I explained how I noticed that my NP had gone from being my advocate, to being my adversary.
I showed him that I keep a *meticulous* pain/life journal that is recorded by the *HOUR* that goes back YEARS. I follow *every recommendation/rule. I research my condition and *all* possible treatments. I read the med lit, trial info and results, the med journals and communicate with leaders in the field on occasion.
I explained that a year ago I was advancing well. I was actually being considered for a work position from home. Had completed certification and advanced certification scoring top of my class an in the top .1% nationally. *They* were coming to *me*. Again. FINALLY. Then I got sick and everything suddenly changed.

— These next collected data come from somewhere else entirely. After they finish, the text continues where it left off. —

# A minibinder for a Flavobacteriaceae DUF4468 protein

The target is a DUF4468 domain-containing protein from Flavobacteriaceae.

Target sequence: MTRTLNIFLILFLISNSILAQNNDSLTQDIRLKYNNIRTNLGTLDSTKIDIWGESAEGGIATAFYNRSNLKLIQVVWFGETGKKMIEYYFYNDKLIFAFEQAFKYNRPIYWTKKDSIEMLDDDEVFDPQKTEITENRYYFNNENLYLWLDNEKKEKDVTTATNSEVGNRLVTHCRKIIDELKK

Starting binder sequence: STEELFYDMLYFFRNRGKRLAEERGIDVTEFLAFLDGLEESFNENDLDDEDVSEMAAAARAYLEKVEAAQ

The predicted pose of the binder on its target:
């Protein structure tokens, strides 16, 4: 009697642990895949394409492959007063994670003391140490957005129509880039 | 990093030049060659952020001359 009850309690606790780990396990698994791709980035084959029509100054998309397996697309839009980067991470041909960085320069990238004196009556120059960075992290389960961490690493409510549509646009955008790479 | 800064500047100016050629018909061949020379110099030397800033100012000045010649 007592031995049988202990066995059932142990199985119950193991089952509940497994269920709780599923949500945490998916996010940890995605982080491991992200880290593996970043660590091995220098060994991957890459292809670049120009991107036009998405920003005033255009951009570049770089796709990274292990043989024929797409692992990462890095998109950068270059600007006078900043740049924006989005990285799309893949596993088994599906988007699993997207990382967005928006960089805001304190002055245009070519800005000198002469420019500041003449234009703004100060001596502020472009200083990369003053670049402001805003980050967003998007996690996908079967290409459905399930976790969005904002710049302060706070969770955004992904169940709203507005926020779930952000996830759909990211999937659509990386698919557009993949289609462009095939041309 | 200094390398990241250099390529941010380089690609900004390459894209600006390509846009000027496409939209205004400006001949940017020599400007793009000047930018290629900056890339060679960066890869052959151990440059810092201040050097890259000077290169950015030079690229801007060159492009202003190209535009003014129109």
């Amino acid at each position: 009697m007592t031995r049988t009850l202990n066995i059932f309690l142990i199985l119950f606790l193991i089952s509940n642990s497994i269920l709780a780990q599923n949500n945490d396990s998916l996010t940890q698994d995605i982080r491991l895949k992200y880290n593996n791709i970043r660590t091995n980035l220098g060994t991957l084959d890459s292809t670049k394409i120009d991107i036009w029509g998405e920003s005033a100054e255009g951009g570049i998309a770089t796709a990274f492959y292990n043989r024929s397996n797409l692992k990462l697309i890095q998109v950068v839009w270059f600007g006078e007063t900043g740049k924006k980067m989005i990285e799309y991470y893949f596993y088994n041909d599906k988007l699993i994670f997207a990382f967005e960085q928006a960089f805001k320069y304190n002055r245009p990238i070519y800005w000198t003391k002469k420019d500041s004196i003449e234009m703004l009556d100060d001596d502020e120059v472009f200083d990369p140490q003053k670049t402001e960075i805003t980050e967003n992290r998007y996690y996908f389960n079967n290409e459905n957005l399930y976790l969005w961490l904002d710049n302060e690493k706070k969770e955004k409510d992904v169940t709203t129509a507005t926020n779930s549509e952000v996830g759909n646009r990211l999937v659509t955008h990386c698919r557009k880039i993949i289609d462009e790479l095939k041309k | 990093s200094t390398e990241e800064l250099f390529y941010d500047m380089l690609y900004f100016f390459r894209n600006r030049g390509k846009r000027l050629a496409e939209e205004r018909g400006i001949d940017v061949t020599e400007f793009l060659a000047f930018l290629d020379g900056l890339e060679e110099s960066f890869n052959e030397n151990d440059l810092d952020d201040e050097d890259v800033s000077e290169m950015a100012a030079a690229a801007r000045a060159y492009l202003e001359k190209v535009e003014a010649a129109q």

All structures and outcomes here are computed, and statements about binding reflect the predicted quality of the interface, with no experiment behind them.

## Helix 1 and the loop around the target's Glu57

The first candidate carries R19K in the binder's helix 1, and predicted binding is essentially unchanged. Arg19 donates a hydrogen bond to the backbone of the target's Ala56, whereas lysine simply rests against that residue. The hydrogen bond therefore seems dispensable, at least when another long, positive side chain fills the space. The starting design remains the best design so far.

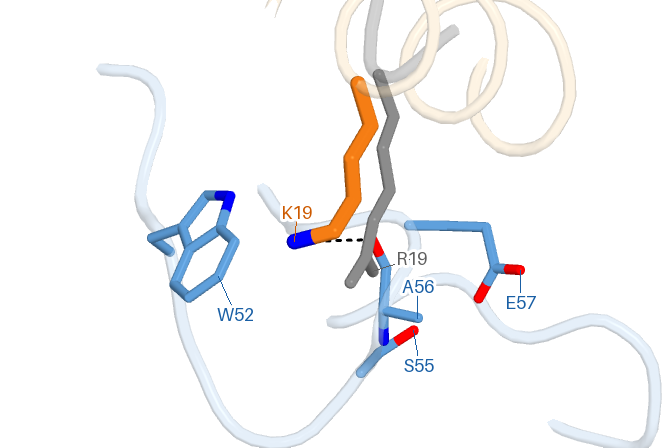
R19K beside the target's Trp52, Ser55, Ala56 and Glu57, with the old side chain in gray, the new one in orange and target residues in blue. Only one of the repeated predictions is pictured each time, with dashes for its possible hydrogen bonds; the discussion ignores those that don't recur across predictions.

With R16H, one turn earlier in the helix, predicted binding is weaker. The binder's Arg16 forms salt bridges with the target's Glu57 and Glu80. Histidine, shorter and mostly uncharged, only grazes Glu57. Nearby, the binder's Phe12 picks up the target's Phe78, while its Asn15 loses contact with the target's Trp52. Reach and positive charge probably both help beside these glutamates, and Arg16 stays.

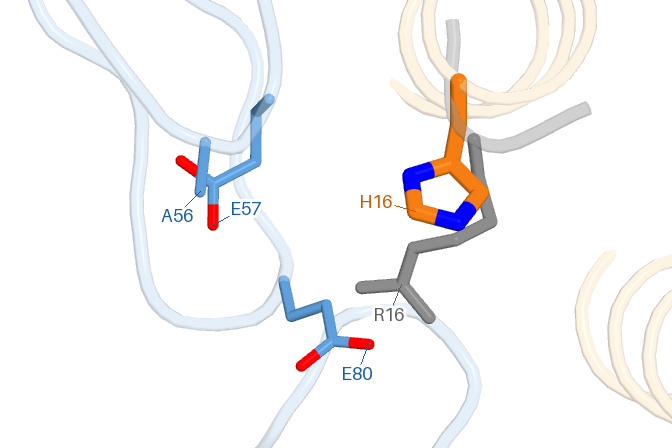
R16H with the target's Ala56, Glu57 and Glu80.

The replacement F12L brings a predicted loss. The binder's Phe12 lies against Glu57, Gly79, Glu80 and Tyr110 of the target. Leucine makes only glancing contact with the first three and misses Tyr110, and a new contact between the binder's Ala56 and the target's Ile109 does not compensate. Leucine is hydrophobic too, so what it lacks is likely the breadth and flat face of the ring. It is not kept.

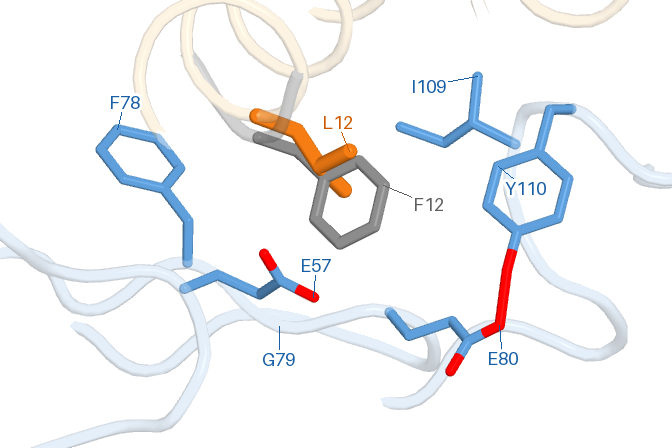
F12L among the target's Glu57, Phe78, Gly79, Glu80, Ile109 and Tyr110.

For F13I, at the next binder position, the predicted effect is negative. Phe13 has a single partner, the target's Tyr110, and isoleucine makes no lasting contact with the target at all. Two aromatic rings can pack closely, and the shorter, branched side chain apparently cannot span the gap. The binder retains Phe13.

I explained that I understood the risks (prob better than most if not all of his other patients) and was willing, at this point, to accept *any* reasonable risk and sign a waiver to that effect. I offered to give him *any* protections he desired in order to protect himself and the work of the clinic (because they *have* been a decent clinic.) I offered to take any test, see any doctor (other than an ass of a pulmonologist who thinks I was just being “melodramatic” about my pain and claustrophobia.)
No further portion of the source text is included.